Golden Star Resources Reports Obtained Final Order For Plan Of Arrangement

Golden Star Resources Ltd. (NYSE:GSS) (TSX:GSC) (GSE: GSR) ("Golden Star" or the "Company") is pleased to announce that it has obtained a final order from the Ontario Superior Court of Justice

Golden Star Resources Ltd. (NYSE:GSS) (TSX:GSC) (GSE: GSR) (“Golden Star” or the “Company”) is pleased to announce that it has obtained a final order from the Ontario Superior Court of Justice (Commercial List) approving the Company’s previously announced plan of arrangement under Section 192 of the Canada Business Corporations Act (the “Transaction”), involving the Company, Chifeng Jilong Gold Mining Co., Ltd. (SHSE: 600988) (“Chifeng”) and its subsidiary Chijin International (Hong Kong) Limited (“Chijin”), and Chijin’s assignee Kefei Investment (BVI) Limited (the “Assignee”), pursuant to the arrangement agreement dated October 31, 2021, as amended by an amending agreement dated November 24, 2021 (the “Arrangement Agreement”).

The Transaction was previously approved by holders (“Shareholders”) of common shares of Golden Star (“Golden Star Shares”) at the special meeting of Shareholders held on December 30, 2021.

The Arrangement is expected to be completed later in January 2022, subject to, among other things, receipt of all regulatory and stock exchange approvals, including in the People’s Republic of China and in Ghana, and the satisfaction or waiver of conditions precedent as set forth in the Arrangement Agreement.

The Transaction

Pursuant to the Arrangement Agreement, Chifeng, through Chijin and the Assignee have agreed to acquire all of the issued and outstanding Golden Star Shares. Pursuant to and upon completion of the Transaction, Shareholders will receive total consideration, payable in cash, of US$3.91 (equivalent to approximately C$4.85 as of October 31, 2021) per Golden Star Share, which equates to a total Transaction value of approximately US$470 million on a fully-diluted, in-the-money basis. Upon completion of the Transaction, the Golden Star Shares are expected to be delisted from the NYSE American, the Toronto Stock Exchange and the Ghana Stock Exchange.
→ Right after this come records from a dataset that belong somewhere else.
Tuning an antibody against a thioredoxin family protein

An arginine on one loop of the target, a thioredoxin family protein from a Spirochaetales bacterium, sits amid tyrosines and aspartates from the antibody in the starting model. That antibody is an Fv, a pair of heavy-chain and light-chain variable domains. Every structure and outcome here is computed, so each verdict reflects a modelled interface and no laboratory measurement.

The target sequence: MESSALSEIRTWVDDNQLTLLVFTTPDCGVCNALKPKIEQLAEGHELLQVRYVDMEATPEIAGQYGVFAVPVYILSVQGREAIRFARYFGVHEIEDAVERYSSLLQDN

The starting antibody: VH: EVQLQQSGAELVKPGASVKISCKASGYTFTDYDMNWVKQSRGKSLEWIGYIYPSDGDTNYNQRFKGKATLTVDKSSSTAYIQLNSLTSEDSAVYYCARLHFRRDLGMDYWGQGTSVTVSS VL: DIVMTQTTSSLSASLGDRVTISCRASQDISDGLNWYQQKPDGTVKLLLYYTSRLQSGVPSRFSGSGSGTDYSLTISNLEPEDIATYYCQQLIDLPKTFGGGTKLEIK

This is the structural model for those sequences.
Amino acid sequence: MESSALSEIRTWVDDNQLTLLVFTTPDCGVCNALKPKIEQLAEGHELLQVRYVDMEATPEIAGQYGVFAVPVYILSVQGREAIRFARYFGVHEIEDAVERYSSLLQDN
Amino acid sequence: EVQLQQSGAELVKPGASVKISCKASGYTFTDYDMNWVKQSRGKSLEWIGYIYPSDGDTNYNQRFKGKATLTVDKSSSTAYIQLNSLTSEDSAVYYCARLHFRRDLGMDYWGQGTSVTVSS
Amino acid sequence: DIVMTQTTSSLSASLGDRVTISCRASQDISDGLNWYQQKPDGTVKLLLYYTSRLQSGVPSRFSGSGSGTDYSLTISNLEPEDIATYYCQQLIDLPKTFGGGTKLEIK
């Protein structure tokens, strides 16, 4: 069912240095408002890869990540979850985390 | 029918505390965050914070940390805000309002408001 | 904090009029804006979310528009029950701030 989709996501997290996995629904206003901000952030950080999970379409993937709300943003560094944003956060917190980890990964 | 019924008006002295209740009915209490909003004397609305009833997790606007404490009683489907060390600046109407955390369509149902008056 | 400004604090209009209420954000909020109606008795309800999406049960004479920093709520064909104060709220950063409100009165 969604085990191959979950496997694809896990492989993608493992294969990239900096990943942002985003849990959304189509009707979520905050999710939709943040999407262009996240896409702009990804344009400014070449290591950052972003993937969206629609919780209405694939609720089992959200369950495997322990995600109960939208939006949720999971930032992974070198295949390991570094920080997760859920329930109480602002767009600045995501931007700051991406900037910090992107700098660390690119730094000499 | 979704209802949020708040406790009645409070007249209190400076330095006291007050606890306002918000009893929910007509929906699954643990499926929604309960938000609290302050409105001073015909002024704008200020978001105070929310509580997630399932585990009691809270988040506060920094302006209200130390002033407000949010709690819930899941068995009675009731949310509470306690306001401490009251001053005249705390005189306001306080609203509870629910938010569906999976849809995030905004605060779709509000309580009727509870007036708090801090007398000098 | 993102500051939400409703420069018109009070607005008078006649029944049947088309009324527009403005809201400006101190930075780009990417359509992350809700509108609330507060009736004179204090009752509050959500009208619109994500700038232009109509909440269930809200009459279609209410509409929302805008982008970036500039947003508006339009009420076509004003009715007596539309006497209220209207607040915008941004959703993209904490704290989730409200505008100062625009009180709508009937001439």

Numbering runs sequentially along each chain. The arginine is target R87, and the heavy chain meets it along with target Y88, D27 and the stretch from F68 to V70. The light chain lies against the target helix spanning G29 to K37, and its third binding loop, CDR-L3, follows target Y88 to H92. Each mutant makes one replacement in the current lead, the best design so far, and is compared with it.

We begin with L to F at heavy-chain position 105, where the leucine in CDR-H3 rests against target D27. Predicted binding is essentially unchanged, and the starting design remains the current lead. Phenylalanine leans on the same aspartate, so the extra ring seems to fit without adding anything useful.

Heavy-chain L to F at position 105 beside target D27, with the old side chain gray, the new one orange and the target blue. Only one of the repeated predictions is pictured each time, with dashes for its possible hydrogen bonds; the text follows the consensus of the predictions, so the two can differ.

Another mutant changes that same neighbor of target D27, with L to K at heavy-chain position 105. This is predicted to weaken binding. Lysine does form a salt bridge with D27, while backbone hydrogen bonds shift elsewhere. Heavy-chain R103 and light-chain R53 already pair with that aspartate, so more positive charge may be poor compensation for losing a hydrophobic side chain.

In addition, it is expected that Golden Star will cease to be a reporting issuer under U.S., Canadian and Ghanaian securities laws following the completion of the Transaction.

Advisors

Golden Star has engaged Canaccord Genuity Corp. as its exclusive financial advisor as well as Fasken Martineau DuMoulin LLP and Davis Graham & Stubbs LLP as its respective Canadian and United States legal advisors. Canaccord Genuity Corp. provided a fairness opinion to Golden Star’s Board of Directors. Chifeng has engaged Stifel Nicolaus Canada Inc. and First Asia Group Ltd. as its financial advisors as well as Goodmans LLP as its legal advisor.